平成23年中に法務省の人権擁護機関である全国の法務局が処理したインターネットを利用した人権侵犯事件の数は624件となりました。このうち、特定の個人について、根拠のないうわさや悪口を書き込むなどして、その人の社会的評価を低下させるといった名誉毀損に関する事柄が約3割、個人情報や私生活の事実にかかわる内容などを本人に無断で掲載するといったプライバシー侵害に関する事柄が約5割となっており、この二つの事柄だけで全体の約8割を占めています。
インターネットを利用するときも、ルールやモラルを守り、相手の人権を尊重しましょう
インターネットを利用するときも、直接人と接するときと同じようにルールやモラルを守り、相手の人権を尊重することが大事です。お互いの顔は見えなくても、インターネットでつながった先にいるのは、心をもつ生身の人間であるということを忘れずにコミュニケーションをとりましょう。

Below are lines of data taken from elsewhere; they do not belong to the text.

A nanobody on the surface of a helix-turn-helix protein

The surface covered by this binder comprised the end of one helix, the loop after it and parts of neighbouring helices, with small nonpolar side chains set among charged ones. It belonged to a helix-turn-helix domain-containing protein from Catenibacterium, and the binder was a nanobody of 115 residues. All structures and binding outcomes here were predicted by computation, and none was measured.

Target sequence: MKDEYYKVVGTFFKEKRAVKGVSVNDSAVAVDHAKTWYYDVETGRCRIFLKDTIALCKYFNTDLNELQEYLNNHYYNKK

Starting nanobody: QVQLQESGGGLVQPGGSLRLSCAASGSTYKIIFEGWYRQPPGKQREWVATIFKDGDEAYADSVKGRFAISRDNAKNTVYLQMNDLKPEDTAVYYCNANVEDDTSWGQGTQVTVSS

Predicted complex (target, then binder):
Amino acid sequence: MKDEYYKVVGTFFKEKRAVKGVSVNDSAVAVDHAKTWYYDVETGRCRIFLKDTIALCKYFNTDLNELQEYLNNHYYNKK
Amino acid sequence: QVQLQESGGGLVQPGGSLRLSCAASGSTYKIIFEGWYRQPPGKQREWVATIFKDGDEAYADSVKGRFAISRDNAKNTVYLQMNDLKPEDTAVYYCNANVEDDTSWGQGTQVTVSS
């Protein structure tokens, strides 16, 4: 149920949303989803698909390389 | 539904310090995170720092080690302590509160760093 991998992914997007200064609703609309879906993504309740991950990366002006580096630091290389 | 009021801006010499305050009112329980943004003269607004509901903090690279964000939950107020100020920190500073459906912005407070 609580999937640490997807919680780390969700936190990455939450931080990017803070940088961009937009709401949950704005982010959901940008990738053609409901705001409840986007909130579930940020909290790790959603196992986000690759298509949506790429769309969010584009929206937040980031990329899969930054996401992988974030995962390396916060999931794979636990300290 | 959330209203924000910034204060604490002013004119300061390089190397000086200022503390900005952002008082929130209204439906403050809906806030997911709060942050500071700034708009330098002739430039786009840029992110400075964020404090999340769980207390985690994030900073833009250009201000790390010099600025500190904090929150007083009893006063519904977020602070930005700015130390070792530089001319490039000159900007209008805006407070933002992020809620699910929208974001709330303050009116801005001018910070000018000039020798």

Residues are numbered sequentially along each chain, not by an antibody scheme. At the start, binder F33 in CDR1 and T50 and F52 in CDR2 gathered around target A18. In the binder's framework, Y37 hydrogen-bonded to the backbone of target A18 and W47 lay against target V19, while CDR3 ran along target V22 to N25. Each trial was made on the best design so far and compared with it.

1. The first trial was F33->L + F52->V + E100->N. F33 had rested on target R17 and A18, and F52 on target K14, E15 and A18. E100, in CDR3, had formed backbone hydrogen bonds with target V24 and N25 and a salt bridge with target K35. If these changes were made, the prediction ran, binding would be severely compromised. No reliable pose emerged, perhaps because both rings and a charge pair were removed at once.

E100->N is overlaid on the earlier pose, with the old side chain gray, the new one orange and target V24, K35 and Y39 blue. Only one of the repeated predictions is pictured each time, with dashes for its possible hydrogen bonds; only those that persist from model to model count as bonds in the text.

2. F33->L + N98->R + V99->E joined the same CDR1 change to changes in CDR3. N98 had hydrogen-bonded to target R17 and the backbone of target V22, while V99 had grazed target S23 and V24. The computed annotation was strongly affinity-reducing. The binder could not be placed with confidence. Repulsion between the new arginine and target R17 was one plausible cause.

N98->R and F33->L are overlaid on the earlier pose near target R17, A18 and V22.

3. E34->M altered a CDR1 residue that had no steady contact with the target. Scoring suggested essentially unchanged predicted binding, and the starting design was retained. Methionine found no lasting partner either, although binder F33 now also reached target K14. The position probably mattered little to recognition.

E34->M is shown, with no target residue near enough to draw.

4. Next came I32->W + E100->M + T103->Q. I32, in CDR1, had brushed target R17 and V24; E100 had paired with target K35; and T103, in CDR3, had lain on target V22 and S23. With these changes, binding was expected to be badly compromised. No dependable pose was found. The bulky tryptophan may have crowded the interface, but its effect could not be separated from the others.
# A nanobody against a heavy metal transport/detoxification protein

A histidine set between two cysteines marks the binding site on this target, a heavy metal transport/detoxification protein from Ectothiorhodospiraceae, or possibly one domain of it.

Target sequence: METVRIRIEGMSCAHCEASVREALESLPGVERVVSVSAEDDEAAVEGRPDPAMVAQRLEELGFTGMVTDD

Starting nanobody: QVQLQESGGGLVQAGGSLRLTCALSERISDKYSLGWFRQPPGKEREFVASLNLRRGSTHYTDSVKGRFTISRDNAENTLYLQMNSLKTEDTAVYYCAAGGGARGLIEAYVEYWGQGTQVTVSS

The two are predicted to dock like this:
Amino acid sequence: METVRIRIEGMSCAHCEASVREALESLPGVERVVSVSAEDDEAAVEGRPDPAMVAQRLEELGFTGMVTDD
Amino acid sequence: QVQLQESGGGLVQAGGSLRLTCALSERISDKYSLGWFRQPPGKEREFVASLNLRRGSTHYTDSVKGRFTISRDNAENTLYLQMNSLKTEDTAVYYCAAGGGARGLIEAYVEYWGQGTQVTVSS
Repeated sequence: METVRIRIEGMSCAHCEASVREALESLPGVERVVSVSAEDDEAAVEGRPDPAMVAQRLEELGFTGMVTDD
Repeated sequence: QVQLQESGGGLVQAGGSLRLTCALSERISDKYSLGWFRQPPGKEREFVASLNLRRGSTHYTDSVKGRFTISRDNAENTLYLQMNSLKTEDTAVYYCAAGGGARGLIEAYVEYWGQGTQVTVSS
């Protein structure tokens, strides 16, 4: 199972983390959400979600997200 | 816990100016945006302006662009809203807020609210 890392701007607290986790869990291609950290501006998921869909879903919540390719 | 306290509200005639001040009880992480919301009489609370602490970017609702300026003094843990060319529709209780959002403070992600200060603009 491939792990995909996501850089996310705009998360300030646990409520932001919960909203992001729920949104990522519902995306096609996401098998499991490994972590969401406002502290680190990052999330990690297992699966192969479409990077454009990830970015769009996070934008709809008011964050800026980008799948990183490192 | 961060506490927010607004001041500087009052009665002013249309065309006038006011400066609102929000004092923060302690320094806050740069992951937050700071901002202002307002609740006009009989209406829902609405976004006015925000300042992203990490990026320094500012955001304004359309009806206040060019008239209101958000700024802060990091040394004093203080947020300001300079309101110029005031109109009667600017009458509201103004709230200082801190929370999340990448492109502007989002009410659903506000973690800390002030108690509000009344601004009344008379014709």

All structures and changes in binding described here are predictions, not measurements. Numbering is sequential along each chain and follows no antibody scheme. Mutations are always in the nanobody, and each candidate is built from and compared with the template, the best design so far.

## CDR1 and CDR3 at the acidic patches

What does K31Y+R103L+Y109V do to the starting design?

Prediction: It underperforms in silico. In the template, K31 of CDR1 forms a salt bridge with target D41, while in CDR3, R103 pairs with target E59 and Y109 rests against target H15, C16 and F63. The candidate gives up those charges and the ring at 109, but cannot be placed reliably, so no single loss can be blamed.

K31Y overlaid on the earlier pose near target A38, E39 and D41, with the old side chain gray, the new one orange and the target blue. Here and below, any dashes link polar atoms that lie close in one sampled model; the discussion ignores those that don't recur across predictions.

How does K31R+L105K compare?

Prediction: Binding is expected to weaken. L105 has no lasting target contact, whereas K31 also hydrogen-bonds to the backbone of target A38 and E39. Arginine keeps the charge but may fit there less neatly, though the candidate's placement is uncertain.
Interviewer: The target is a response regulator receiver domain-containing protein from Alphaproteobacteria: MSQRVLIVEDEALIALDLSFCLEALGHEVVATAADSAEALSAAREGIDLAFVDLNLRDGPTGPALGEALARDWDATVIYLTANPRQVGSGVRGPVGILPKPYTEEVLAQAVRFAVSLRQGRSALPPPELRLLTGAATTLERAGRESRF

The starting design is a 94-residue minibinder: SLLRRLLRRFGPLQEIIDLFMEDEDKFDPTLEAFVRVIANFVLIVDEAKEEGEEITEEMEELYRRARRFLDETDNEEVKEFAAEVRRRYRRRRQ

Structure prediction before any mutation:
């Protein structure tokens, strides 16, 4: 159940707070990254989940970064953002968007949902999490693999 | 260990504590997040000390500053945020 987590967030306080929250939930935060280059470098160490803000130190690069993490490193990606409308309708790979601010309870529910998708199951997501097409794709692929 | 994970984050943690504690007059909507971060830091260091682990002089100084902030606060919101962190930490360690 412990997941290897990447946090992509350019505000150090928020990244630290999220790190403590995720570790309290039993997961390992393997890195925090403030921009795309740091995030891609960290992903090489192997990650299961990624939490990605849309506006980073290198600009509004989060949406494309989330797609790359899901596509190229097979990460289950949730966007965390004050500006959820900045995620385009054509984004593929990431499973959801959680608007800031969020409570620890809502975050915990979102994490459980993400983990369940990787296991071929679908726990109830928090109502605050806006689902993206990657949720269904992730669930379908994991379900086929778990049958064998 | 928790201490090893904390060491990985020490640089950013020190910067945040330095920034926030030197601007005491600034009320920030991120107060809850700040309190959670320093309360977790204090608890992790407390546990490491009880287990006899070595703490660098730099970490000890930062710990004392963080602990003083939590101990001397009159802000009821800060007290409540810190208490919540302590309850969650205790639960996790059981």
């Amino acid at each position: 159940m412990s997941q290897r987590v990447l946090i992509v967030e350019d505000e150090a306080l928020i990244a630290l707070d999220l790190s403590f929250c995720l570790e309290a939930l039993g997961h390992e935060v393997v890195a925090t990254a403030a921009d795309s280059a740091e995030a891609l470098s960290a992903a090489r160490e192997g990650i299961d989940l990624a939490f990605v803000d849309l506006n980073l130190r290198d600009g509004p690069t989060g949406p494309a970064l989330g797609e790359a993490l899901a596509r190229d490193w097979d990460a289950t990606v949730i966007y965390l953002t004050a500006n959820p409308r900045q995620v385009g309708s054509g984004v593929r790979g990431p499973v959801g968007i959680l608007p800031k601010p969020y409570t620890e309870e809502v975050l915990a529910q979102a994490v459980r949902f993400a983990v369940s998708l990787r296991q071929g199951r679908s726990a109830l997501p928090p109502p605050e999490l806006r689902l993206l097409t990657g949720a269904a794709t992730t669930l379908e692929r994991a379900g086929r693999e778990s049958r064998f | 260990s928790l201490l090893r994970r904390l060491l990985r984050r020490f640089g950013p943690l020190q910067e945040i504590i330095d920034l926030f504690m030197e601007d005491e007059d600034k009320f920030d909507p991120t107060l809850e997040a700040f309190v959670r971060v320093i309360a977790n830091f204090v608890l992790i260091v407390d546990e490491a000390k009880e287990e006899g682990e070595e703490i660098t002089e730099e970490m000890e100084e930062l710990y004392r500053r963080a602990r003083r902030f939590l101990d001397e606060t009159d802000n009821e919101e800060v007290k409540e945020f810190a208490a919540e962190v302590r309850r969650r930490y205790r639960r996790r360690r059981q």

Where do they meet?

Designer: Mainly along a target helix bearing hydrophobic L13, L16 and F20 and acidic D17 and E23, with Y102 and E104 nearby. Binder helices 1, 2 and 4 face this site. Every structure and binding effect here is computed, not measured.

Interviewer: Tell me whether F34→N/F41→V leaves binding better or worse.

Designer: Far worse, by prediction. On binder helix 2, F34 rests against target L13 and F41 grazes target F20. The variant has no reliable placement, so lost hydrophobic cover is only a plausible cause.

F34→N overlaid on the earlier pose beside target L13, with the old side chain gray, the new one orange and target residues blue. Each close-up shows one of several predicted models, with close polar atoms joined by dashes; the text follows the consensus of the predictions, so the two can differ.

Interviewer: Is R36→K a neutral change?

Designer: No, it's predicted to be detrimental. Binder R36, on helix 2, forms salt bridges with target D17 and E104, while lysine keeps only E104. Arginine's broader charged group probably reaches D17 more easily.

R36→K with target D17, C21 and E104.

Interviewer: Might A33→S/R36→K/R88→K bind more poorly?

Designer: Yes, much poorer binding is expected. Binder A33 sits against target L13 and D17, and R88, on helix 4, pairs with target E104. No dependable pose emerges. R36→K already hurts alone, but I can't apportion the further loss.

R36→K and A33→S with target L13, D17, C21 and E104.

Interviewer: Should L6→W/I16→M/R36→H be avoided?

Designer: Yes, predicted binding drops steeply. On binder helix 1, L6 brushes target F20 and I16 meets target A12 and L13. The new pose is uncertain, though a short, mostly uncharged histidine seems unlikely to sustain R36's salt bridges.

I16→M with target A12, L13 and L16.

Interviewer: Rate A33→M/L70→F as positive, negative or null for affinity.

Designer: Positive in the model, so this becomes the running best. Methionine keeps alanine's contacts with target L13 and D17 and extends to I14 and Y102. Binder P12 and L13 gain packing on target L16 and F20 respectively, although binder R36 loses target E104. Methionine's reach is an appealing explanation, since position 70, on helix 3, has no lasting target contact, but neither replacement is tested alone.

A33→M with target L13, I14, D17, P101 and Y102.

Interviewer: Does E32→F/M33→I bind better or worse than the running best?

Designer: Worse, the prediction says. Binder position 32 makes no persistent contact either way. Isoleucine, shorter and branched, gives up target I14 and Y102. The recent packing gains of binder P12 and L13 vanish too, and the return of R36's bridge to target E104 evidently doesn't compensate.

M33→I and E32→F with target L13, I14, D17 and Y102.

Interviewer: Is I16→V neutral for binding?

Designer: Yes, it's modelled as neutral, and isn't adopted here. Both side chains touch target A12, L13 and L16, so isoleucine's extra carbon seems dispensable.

発信者が特定できないから何を書いても構わないと思うのは間違いで、捜査機関による発信者の特定は可能です。匿名の書き込みであっても、責任が生じ得るということを覚えておきましょう。
インターネット上の人権侵害を防ぐために
- 他人を誹謗中傷する内容を書き込まない
- 差別的な発言を書き込まない
- 安易にあいまいな情報を書き込まない
- 他人のプライバシーに関わる情報を書き込まない
- 書き込みが不特定多数の人に見られる可能性があるということを意識する
インターネット上で人権侵害があったときは、プロバイダなどに情報の削除依頼を
インターネット上に自分の名誉を毀損したり、プライバシーを侵害したりする情報が掲載されても、発信者がだれか分からないため、被害者が被害を回復するのは困難です。掲示板やSNSであれば、被害者は、その運営者(管理人)に削除を求めることができます。さらに「プロバイダ責任制限法」という法律など(※参考)により、被害者は、プロバイダやサーバの管理・運営者など(以下、「プロバイダ」と言います)に対し、人権侵害情報の発信者(掲示板やSNSなどに書き込んだ人)の情報の開示を請求したり、人権侵害情報の削除を依頼したりすることができるようになっています。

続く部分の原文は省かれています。